+++ Records to use

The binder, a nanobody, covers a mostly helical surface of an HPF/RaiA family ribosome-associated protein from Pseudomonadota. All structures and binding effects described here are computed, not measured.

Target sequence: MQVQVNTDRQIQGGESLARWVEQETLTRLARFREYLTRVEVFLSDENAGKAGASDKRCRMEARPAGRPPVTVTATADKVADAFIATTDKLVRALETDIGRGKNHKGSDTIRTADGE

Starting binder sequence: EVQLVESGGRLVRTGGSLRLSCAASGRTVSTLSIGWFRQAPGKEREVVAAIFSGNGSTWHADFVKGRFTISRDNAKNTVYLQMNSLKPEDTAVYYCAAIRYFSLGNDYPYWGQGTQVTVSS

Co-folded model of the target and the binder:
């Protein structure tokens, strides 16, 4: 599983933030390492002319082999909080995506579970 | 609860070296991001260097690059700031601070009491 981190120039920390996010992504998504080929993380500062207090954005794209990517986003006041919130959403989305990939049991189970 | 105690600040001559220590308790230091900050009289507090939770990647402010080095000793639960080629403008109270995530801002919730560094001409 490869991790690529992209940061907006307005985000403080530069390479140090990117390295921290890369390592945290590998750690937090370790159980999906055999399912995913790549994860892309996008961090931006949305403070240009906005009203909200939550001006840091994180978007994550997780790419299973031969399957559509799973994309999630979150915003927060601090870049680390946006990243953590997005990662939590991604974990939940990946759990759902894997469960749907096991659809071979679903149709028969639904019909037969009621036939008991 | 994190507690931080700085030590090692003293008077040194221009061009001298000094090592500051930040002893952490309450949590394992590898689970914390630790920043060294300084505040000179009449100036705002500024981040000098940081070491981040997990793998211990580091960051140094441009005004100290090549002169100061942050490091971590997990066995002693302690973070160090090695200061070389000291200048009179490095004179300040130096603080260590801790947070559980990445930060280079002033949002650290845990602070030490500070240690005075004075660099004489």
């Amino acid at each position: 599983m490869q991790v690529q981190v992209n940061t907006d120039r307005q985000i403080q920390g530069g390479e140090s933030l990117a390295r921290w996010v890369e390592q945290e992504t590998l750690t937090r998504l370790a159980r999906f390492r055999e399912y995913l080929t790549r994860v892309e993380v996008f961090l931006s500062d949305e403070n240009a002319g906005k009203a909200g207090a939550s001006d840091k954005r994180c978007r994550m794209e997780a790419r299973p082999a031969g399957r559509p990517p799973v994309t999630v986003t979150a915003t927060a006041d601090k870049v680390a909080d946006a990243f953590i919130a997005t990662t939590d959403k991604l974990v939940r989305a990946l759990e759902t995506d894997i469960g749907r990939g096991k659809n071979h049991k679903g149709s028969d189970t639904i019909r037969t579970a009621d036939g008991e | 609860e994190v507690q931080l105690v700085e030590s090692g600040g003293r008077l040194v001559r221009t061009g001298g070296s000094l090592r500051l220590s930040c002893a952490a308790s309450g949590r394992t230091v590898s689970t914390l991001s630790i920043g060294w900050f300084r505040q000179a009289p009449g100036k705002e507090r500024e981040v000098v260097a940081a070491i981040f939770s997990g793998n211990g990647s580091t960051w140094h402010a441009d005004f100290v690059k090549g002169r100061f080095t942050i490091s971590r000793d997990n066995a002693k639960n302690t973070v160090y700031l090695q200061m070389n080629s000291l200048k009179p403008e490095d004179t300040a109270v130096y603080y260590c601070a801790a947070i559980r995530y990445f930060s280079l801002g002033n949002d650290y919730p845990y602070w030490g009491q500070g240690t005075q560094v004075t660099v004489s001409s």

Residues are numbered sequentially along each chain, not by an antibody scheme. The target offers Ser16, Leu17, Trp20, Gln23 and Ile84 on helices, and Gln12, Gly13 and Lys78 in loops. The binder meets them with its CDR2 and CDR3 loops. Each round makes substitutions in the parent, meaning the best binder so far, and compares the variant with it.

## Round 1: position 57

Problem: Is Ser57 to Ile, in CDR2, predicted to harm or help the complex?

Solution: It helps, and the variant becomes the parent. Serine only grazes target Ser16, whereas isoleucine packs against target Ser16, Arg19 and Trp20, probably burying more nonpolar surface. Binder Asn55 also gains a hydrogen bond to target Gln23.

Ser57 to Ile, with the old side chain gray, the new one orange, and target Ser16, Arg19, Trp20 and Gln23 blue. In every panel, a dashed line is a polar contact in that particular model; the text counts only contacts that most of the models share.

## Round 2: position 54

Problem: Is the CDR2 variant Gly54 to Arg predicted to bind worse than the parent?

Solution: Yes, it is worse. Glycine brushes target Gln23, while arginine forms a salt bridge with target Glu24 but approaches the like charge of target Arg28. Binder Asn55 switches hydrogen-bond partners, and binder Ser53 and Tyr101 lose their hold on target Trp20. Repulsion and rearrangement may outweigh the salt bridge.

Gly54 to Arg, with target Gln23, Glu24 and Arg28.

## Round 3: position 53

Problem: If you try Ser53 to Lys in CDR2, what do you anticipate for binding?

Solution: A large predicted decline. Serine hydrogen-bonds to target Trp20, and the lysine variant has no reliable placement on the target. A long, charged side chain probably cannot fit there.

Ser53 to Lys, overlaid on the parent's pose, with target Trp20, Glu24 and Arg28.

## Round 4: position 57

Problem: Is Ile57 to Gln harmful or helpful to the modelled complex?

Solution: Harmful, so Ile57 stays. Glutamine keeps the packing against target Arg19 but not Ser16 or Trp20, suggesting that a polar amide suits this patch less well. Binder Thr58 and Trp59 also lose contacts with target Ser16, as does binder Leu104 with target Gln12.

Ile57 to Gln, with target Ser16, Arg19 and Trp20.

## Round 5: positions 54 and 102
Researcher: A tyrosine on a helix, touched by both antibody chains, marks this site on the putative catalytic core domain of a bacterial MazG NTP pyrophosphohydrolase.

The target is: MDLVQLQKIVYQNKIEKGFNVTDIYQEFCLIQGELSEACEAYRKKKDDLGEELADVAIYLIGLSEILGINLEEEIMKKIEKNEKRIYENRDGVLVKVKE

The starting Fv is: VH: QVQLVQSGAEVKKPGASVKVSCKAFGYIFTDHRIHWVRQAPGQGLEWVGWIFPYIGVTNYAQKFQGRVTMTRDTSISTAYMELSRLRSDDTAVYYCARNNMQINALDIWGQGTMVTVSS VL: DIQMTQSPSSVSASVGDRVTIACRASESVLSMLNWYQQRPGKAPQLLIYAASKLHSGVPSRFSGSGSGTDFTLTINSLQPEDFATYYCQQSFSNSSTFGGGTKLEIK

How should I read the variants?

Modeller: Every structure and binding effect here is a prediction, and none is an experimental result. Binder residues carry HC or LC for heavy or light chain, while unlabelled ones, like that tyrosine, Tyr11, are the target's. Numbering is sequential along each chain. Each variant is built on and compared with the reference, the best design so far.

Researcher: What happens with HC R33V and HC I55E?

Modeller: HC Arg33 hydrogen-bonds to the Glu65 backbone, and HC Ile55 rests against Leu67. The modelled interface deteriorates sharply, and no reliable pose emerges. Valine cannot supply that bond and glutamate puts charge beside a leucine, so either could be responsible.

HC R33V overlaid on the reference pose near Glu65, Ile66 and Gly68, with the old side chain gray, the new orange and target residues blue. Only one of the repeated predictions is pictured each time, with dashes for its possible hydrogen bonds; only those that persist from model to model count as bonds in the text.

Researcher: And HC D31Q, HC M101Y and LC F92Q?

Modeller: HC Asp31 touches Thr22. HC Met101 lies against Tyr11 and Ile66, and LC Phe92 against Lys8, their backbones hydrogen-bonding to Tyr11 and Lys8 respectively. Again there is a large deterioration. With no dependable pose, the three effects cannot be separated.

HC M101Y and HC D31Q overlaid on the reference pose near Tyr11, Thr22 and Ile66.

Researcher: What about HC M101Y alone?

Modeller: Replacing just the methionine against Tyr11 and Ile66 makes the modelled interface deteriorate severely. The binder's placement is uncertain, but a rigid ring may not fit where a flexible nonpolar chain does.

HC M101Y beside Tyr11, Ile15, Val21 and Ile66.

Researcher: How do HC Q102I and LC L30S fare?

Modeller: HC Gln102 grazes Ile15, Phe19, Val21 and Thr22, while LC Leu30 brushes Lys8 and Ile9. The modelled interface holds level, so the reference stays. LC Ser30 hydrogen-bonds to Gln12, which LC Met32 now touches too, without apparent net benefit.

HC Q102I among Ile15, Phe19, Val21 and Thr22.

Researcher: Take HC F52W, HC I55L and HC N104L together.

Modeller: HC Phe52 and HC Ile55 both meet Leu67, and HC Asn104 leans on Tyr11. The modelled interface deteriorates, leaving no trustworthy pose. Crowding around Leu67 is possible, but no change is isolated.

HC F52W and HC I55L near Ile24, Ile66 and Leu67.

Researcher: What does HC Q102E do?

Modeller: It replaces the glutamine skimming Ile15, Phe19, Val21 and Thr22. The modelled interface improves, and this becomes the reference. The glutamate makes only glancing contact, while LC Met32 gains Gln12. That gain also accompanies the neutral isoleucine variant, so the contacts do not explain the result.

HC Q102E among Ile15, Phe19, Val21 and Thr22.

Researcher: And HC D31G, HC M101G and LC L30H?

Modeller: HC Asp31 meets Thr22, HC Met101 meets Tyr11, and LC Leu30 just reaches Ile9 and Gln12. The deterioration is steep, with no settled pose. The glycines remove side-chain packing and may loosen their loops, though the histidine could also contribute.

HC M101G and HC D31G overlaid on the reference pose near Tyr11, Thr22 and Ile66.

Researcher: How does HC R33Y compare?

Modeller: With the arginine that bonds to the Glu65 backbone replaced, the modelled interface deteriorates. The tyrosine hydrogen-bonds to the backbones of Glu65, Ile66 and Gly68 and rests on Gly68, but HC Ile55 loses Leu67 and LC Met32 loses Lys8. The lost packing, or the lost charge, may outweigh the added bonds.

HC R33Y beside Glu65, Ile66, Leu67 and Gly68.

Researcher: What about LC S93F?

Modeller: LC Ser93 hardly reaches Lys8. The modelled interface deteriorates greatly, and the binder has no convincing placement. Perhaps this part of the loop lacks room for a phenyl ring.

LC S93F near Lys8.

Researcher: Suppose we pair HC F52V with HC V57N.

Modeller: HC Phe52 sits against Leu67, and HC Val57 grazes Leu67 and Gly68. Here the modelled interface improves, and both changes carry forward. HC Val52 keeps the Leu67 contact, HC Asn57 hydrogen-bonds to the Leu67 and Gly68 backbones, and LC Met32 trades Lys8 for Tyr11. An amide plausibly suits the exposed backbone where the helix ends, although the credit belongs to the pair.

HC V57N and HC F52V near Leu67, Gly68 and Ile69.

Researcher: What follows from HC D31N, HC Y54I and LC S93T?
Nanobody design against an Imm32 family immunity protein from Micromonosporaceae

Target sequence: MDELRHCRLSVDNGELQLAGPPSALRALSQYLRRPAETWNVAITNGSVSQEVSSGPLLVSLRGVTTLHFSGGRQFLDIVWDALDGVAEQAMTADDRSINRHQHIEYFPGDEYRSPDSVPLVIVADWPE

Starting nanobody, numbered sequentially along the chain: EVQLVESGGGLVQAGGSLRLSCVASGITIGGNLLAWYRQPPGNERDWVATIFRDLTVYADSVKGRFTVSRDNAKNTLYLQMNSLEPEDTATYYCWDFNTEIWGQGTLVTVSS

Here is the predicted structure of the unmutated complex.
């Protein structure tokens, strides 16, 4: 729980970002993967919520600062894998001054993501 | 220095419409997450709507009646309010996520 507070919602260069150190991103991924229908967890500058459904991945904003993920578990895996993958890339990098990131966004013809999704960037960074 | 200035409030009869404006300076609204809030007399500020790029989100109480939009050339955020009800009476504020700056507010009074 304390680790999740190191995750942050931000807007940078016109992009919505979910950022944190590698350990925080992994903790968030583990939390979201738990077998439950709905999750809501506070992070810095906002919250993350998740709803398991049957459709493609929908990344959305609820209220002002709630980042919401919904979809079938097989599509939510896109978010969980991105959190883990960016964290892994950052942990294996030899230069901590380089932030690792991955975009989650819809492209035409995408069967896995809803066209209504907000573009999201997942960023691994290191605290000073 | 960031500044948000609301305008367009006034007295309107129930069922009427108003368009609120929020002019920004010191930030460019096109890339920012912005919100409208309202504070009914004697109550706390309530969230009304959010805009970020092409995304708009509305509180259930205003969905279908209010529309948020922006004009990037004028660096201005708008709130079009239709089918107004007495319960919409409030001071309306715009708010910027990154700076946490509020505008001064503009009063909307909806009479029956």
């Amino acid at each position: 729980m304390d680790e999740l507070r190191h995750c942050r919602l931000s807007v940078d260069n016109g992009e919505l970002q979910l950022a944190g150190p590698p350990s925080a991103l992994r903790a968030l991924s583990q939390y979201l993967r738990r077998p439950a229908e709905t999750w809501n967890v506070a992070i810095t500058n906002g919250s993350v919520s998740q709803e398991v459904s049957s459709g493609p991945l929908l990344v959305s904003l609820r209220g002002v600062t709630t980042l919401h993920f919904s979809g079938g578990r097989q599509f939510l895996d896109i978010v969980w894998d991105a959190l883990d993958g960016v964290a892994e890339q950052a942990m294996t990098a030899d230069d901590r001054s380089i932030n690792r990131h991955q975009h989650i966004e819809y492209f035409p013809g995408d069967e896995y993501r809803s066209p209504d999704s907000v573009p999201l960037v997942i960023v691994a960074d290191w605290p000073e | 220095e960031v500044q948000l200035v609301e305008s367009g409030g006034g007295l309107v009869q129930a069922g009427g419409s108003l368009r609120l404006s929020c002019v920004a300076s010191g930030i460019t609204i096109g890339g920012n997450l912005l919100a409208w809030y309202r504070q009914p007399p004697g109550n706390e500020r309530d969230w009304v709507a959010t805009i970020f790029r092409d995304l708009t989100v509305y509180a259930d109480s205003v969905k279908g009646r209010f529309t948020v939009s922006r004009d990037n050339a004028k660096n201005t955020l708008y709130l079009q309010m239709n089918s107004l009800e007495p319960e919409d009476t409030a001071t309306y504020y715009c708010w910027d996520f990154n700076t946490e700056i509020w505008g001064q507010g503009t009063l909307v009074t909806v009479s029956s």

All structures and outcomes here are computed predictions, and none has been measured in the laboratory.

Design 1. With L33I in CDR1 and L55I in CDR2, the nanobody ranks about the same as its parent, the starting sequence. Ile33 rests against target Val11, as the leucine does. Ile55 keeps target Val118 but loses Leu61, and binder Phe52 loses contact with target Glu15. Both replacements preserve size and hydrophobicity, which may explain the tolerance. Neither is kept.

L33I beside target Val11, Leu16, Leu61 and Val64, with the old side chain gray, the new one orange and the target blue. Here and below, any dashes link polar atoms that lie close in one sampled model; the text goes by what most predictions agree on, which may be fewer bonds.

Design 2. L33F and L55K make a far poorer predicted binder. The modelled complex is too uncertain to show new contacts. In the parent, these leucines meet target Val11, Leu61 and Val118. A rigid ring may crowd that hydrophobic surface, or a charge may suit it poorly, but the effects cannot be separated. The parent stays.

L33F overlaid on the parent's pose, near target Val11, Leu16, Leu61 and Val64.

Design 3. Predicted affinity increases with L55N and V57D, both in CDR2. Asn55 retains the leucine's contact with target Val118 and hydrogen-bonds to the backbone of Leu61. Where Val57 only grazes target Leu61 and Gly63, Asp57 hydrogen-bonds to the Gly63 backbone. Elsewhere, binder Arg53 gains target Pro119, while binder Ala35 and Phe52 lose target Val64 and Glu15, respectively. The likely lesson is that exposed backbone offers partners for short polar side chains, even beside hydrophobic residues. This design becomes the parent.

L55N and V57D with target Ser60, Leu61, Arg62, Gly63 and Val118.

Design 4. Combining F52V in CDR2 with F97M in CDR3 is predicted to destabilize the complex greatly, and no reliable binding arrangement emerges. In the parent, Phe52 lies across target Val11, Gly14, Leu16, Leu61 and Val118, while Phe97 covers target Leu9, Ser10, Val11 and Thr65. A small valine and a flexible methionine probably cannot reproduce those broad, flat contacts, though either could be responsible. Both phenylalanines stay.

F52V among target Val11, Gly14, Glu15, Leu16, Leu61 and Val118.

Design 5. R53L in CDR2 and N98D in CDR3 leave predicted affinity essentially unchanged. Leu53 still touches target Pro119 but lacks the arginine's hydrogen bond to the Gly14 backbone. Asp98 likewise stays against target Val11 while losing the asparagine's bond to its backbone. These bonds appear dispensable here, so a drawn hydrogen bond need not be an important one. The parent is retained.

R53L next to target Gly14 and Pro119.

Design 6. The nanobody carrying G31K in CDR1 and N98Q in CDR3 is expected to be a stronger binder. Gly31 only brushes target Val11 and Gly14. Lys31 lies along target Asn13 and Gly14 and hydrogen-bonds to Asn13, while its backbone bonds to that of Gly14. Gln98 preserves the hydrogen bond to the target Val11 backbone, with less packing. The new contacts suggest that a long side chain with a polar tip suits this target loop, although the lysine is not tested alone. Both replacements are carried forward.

++++++

Task requirements —
Look through the records and gather every line containing "covers".

Reply to the task —
The binder, a nanobody, covers a mostly helical surface of an HPF/RaiA family ribosome-associated protein from Pseudomonadota. All structures and binding effects described here are computed, not measured.
Design 4. Combining F52V in CDR2 with F97M in CDR3 is predicted to destabilize the complex greatly, and no reliable binding arrangement emerges. In the parent, Phe52 lies across target Val11, Gly14, Leu16, Leu61 and Val118, while Phe97 covers target Leu9, Ser10, Val11 and Thr65. A small valine and a flexible methionine probably cannot reproduce those broad, flat contacts, though either could be responsible. Both phenylalanines stay.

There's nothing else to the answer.